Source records
↓

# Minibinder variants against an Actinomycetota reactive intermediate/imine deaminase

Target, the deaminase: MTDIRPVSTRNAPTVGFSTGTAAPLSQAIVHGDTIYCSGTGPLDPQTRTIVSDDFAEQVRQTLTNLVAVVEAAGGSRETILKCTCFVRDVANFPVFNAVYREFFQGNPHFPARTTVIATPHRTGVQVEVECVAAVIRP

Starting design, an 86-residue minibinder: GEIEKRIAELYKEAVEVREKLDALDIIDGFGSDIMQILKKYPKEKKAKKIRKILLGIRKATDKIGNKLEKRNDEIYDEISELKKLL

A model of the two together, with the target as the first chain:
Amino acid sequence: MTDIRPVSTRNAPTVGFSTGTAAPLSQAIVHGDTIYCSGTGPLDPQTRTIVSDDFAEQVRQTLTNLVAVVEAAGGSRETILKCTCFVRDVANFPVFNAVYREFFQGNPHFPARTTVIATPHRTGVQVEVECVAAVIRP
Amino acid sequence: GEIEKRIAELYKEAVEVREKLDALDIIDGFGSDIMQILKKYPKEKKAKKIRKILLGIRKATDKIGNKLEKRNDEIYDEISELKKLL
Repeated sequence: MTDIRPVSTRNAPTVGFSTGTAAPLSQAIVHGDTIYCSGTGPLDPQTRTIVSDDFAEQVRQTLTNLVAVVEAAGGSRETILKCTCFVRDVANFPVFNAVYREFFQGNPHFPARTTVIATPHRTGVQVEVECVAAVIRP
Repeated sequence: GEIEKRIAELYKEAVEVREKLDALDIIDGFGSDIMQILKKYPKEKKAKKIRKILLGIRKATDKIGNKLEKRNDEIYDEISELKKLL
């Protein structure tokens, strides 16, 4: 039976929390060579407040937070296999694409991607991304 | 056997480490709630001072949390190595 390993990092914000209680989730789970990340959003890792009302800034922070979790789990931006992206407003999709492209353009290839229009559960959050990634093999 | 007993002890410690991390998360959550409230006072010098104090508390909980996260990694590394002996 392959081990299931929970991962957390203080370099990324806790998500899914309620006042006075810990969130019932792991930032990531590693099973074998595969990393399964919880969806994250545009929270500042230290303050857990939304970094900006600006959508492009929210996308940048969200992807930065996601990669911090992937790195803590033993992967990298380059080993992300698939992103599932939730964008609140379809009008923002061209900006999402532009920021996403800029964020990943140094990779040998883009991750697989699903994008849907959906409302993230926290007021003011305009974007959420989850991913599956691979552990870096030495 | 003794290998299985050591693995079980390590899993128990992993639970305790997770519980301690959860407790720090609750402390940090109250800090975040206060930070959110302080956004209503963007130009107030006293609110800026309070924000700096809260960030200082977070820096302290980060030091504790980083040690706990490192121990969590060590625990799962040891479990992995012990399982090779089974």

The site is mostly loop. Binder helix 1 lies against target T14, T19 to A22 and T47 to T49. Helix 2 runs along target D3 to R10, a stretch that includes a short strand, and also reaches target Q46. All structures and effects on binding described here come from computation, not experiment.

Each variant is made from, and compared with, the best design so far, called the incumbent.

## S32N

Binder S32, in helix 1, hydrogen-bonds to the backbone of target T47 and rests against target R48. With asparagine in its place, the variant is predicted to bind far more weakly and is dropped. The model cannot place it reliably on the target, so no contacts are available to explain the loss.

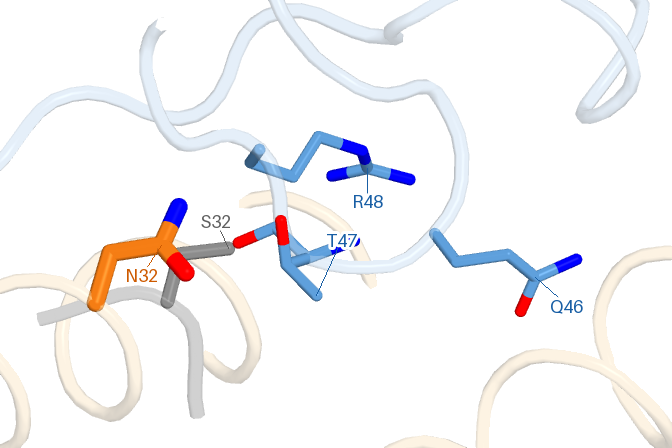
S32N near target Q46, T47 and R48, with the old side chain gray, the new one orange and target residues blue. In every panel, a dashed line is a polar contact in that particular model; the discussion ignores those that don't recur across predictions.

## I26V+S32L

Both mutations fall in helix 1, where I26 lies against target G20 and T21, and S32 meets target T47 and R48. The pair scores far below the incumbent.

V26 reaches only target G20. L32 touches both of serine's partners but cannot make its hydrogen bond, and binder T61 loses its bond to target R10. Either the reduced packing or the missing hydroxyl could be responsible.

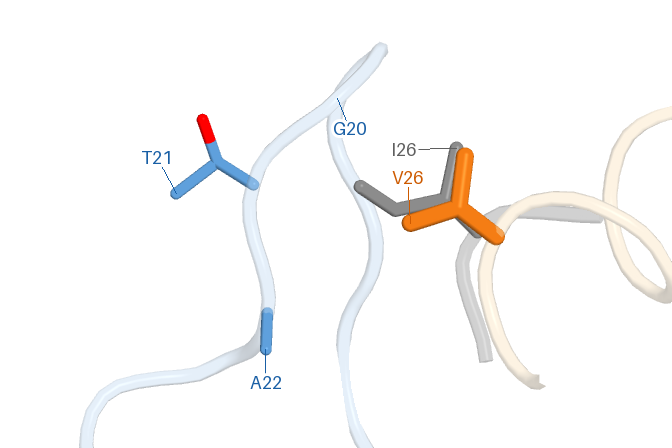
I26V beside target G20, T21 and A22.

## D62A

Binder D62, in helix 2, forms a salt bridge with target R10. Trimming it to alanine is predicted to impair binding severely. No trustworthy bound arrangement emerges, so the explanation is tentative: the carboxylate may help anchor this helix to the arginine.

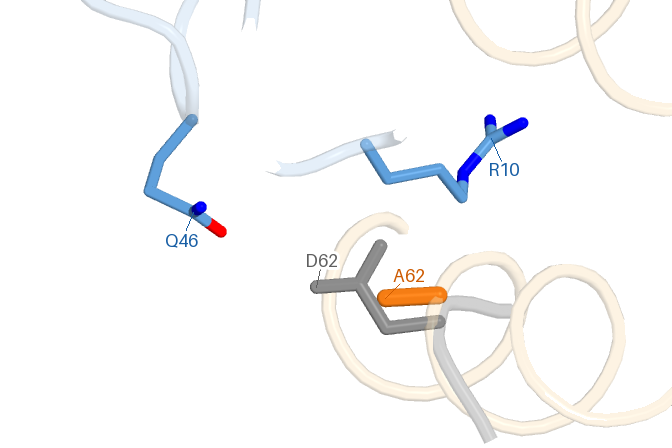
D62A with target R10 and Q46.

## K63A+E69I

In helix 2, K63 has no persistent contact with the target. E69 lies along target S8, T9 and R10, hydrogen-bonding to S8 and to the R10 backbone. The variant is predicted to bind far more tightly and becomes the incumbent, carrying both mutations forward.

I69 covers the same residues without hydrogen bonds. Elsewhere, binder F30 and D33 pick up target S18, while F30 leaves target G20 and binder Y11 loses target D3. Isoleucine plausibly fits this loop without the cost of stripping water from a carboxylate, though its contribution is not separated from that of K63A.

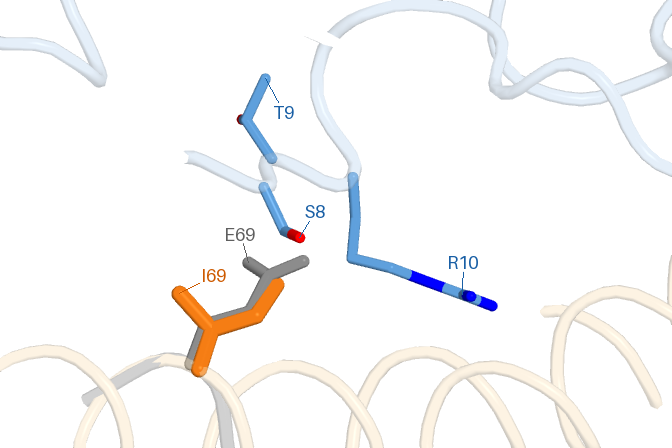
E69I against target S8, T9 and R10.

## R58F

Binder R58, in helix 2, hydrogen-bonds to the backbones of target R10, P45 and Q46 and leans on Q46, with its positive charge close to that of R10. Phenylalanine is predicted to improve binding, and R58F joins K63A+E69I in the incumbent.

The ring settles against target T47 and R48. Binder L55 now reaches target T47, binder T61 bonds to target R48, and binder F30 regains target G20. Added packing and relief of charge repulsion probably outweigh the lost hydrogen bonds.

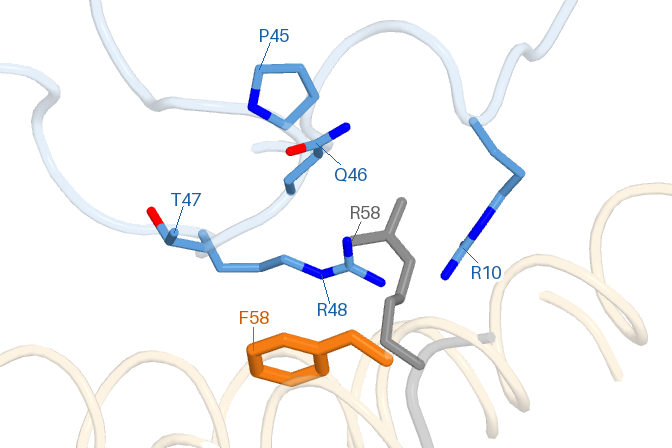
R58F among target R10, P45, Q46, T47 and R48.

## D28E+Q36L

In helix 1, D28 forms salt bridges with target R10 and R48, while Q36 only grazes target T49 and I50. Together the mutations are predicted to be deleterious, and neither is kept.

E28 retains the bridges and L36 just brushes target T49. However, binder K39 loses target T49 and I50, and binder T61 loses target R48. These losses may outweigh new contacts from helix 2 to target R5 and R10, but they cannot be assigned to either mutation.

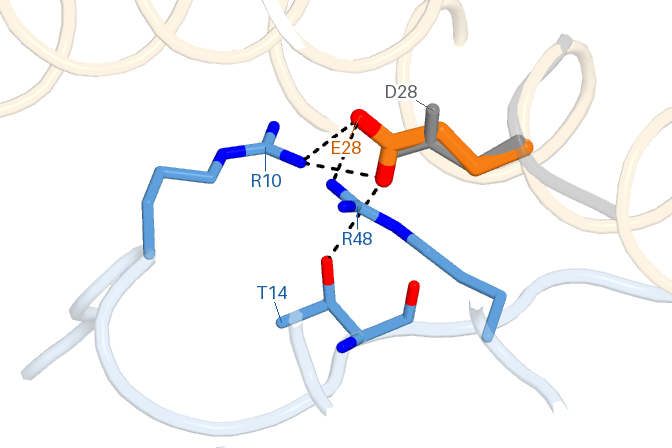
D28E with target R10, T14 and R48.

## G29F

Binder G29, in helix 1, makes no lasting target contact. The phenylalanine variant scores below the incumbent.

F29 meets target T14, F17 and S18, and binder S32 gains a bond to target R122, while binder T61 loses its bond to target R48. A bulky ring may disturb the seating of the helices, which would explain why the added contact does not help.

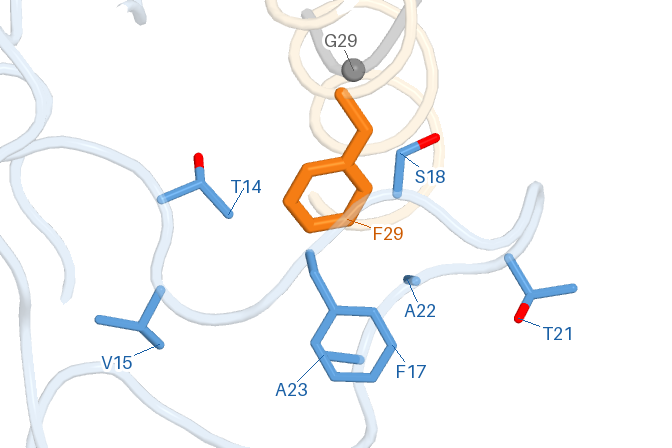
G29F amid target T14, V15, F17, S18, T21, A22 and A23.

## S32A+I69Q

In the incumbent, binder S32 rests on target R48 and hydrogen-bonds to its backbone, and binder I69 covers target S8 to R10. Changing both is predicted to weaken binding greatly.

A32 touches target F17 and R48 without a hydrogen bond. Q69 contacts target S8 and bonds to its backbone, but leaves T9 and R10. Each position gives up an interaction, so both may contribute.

↑

Aim of the exercise — Omitting the images, transcribe every record exactly.

Answer to this problem —
# Minibinder variants against an Actinomycetota reactive intermediate/imine deaminase

Target, the deaminase: MTDIRPVSTRNAPTVGFSTGTAAPLSQAIVHGDTIYCSGTGPLDPQTRTIVSDDFAEQVRQTLTNLVAVVEAAGGSRETILKCTCFVRDVANFPVFNAVYREFFQGNPHFPARTTVIATPHRTGVQVEVECVAAVIRP

Starting design, an 86-residue minibinder: GEIEKRIAELYKEAVEVREKLDALDIIDGFGSDIMQILKKYPKEKKAKKIRKILLGIRKATDKIGNKLEKRNDEIYDEISELKKLL

A model of the two together, with the target as the first chain:
Amino acid sequence: MTDIRPVSTRNAPTVGFSTGTAAPLSQAIVHGDTIYCSGTGPLDPQTRTIVSDDFAEQVRQTLTNLVAVVEAAGGSRETILKCTCFVRDVANFPVFNAVYREFFQGNPHFPARTTVIATPHRTGVQVEVECVAAVIRP
Amino acid sequence: GEIEKRIAELYKEAVEVREKLDALDIIDGFGSDIMQILKKYPKEKKAKKIRKILLGIRKATDKIGNKLEKRNDEIYDEISELKKLL
Repeated sequence: MTDIRPVSTRNAPTVGFSTGTAAPLSQAIVHGDTIYCSGTGPLDPQTRTIVSDDFAEQVRQTLTNLVAVVEAAGGSRETILKCTCFVRDVANFPVFNAVYREFFQGNPHFPARTTVIATPHRTGVQVEVECVAAVIRP
Repeated sequence: GEIEKRIAELYKEAVEVREKLDALDIIDGFGSDIMQILKKYPKEKKAKKIRKILLGIRKATDKIGNKLEKRNDEIYDEISELKKLL
């Protein structure tokens, strides 16, 4: 039976929390060579407040937070296999694409991607991304 | 056997480490709630001072949390190595 390993990092914000209680989730789970990340959003890792009302800034922070979790789990931006992206407003999709492209353009290839229009559960959050990634093999 | 007993002890410690991390998360959550409230006072010098104090508390909980996260990694590394002996 392959081990299931929970991962957390203080370099990324806790998500899914309620006042006075810990969130019932792991930032990531590693099973074998595969990393399964919880969806994250545009929270500042230290303050857990939304970094900006600006959508492009929210996308940048969200992807930065996601990669911090992937790195803590033993992967990298380059080993992300698939992103599932939730964008609140379809009008923002061209900006999402532009920021996403800029964020990943140094990779040998883009991750697989699903994008849907959906409302993230926290007021003011305009974007959420989850991913599956691979552990870096030495 | 003794290998299985050591693995079980390590899993128990992993639970305790997770519980301690959860407790720090609750402390940090109250800090975040206060930070959110302080956004209503963007130009107030006293609110800026309070924000700096809260960030200082977070820096302290980060030091504790980083040690706990490192121990969590060590625990799962040891479990992995012990399982090779089974």

The site is mostly loop. Binder helix 1 lies against target T14, T19 to A22 and T47 to T49. Helix 2 runs along target D3 to R10, a stretch that includes a short strand, and also reaches target Q46. All structures and effects on binding described here come from computation, not experiment.

Each variant is made from, and compared with, the best design so far, called the incumbent.

## S32N

Binder S32, in helix 1, hydrogen-bonds to the backbone of target T47 and rests against target R48. With asparagine in its place, the variant is predicted to bind far more weakly and is dropped. The model cannot place it reliably on the target, so no contacts are available to explain the loss.

S32N near target Q46, T47 and R48, with the old side chain gray, the new one orange and target residues blue. In every panel, a dashed line is a polar contact in that particular model; the discussion ignores those that don't recur across predictions.

## I26V+S32L

Both mutations fall in helix 1, where I26 lies against target G20 and T21, and S32 meets target T47 and R48. The pair scores far below the incumbent.

V26 reaches only target G20. L32 touches both of serine's partners but cannot make its hydrogen bond, and binder T61 loses its bond to target R10. Either the reduced packing or the missing hydroxyl could be responsible.

I26V beside target G20, T21 and A22.

## D62A

Binder D62, in helix 2, forms a salt bridge with target R10. Trimming it to alanine is predicted to impair binding severely. No trustworthy bound arrangement emerges, so the explanation is tentative: the carboxylate may help anchor this helix to the arginine.

D62A with target R10 and Q46.

## K63A+E69I

In helix 2, K63 has no persistent contact with the target. E69 lies along target S8, T9 and R10, hydrogen-bonding to S8 and to the R10 backbone. The variant is predicted to bind far more tightly and becomes the incumbent, carrying both mutations forward.

I69 covers the same residues without hydrogen bonds. Elsewhere, binder F30 and D33 pick up target S18, while F30 leaves target G20 and binder Y11 loses target D3. Isoleucine plausibly fits this loop without the cost of stripping water from a carboxylate, though its contribution is not separated from that of K63A.

E69I against target S8, T9 and R10.

## R58F

Binder R58, in helix 2, hydrogen-bonds to the backbones of target R10, P45 and Q46 and leans on Q46, with its positive charge close to that of R10. Phenylalanine is predicted to improve binding, and R58F joins K63A+E69I in the incumbent.

The ring settles against target T47 and R48. Binder L55 now reaches target T47, binder T61 bonds to target R48, and binder F30 regains target G20. Added packing and relief of charge repulsion probably outweigh the lost hydrogen bonds.

R58F among target R10, P45, Q46, T47 and R48.

## D28E+Q36L

In helix 1, D28 forms salt bridges with target R10 and R48, while Q36 only grazes target T49 and I50. Together the mutations are predicted to be deleterious, and neither is kept.

E28 retains the bridges and L36 just brushes target T49. However, binder K39 loses target T49 and I50, and binder T61 loses target R48. These losses may outweigh new contacts from helix 2 to target R5 and R10, but they cannot be assigned to either mutation.

D28E with target R10, T14 and R48.

## G29F

Binder G29, in helix 1, makes no lasting target contact. The phenylalanine variant scores below the incumbent.

F29 meets target T14, F17 and S18, and binder S32 gains a bond to target R122, while binder T61 loses its bond to target R48. A bulky ring may disturb the seating of the helices, which would explain why the added contact does not help.

G29F amid target T14, V15, F17, S18, T21, A22 and A23.

## S32A+I69Q

In the incumbent, binder S32 rests on target R48 and hydrogen-bonds to its backbone, and binder I69 covers target S8 to R10. Changing both is predicted to weaken binding greatly.

A32 touches target F17 and R48 without a hydrogen bond. Q69 contacts target S8 and bonds to its backbone, but leaves T9 and R10. Each position gives up an interaction, so both may contribute.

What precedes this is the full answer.